The concept of Domicile is not defined in the Income Tax Act in spite specific reference to it and therefore again one needs to refer to the Law in England and the British Courts.

There are 3 types of domicile:

  • Domicile of origin: it means like the nationality or the place of birth. The domicile of origin is particular because it’s a concept not mentioned in the Law. To acquire this status the place of birth and the domicile of the father operate.
  • Domicile of choice: it’s a deliberate decision and the most difficult status to acquire. If someone wants to obtain the domicile status, he has to prove his ties with the country (for example: have a family, purchase a house…), and his intention to stay indefinitely in the country. It may take years to obtain the domicile status in order to show that one has a strong connection with the country to state that he has acquired a new domicile
  • Domicile by operation of the law: it is imposed by law, by the family link (for example: children and wife).
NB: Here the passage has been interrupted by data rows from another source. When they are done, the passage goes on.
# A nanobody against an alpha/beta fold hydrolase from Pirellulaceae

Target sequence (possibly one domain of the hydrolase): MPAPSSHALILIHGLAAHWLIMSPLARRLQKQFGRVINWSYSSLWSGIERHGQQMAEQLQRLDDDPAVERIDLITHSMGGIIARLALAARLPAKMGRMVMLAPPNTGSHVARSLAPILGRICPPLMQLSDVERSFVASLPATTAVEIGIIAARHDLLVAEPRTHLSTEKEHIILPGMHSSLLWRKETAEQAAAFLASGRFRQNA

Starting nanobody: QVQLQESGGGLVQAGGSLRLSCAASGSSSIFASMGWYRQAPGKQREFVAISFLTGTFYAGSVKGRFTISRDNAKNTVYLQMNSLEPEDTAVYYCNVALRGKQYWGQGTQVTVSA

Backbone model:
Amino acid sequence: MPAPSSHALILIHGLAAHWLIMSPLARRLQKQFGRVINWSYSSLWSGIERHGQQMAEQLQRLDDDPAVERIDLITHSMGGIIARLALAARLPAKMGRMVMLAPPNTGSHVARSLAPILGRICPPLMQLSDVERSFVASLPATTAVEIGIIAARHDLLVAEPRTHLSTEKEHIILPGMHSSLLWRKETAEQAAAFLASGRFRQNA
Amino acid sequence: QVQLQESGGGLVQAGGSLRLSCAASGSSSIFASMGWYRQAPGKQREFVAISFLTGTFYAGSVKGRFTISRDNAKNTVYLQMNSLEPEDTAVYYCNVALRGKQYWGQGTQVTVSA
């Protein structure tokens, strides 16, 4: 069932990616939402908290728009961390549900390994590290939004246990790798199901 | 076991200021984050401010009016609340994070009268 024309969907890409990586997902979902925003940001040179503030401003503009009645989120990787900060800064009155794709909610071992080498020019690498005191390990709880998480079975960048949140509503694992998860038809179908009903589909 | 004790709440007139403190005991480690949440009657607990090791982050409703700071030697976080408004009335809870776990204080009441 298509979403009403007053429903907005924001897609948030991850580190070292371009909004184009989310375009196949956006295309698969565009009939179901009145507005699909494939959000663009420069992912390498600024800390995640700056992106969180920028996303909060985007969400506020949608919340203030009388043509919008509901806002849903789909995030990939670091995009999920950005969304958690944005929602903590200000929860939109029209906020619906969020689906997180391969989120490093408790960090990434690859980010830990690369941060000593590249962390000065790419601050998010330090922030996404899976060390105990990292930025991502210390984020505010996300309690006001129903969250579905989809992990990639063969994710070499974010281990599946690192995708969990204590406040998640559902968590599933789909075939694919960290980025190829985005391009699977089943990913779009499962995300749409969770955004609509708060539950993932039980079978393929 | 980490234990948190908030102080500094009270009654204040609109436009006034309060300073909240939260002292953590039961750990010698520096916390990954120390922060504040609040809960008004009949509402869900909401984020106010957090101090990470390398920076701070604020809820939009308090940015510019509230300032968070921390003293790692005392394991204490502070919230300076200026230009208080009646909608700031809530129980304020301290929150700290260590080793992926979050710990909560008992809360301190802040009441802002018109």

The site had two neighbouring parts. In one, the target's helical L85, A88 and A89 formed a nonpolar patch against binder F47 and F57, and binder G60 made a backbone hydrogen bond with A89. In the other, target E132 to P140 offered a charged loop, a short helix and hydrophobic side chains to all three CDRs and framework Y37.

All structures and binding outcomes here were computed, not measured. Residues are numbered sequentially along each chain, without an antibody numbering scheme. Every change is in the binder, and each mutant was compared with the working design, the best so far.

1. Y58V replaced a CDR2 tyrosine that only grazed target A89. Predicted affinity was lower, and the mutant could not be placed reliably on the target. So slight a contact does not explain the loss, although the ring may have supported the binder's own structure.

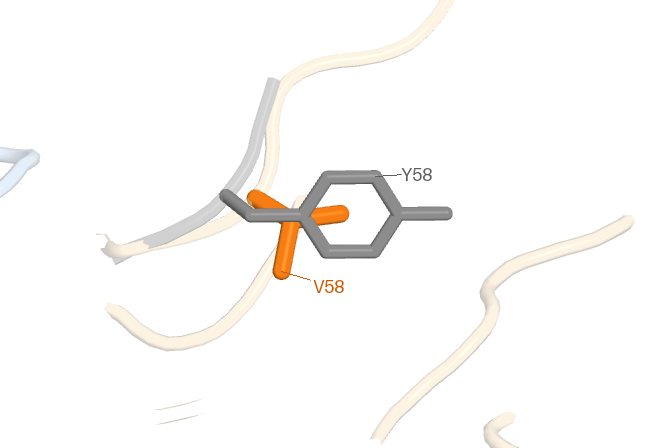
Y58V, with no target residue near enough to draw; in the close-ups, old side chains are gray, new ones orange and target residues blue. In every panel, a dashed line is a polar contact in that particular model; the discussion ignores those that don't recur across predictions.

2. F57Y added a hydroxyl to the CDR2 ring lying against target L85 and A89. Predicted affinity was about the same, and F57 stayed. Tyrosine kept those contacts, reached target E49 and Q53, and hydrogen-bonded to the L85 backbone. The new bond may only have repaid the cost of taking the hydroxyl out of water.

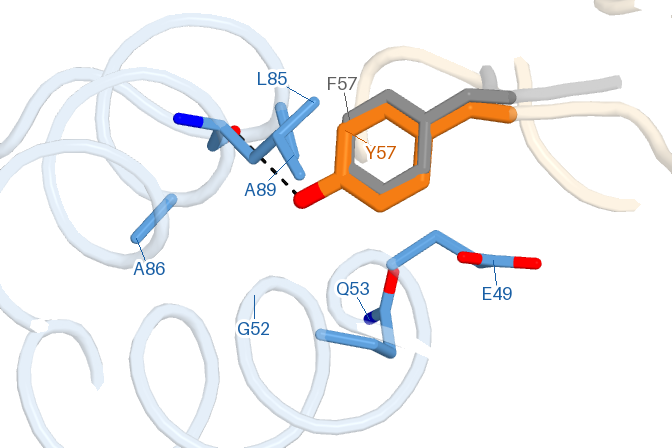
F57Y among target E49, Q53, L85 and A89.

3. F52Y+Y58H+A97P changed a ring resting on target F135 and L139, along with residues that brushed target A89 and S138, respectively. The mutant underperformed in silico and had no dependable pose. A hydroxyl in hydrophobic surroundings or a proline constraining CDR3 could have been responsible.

British Case Law has established that a person must always have a domicile and that conversely he may have one domicile at same point in time. Every person acquires the domicile of his father at birth. When either the child’s father is dead or the child is illegitimate, the child acquires the domicile of the mother[2]. Children of unknown parents acquire the domicile of where they are found. A wife acquires the domicile of the husband.

This brings to question various other matters. If one takes the example of  the children found in the Maltese waters, these should be considered as Domiciled in Malta and they cannot acquire citizenship as they were not born in Malta and their parents are unknown. What is the status of these persons in terms of law?  They will be considered Domiciled and Resident in Malta so they will be required to pay tax on their worldwide income whether remitted to Malta or not. Are they required to be fully treated as Maltese when it comes to charge tax  yet do not have a citizenship?  One may argue that these will become residents of Malta but not citizens. Although its beyond the scope of this analysis one does put to question whether such a system is considered as fair and just . It would be also interesting to understand how the Government of Malta will deal with this situation as every person is entitled to have a Home Country.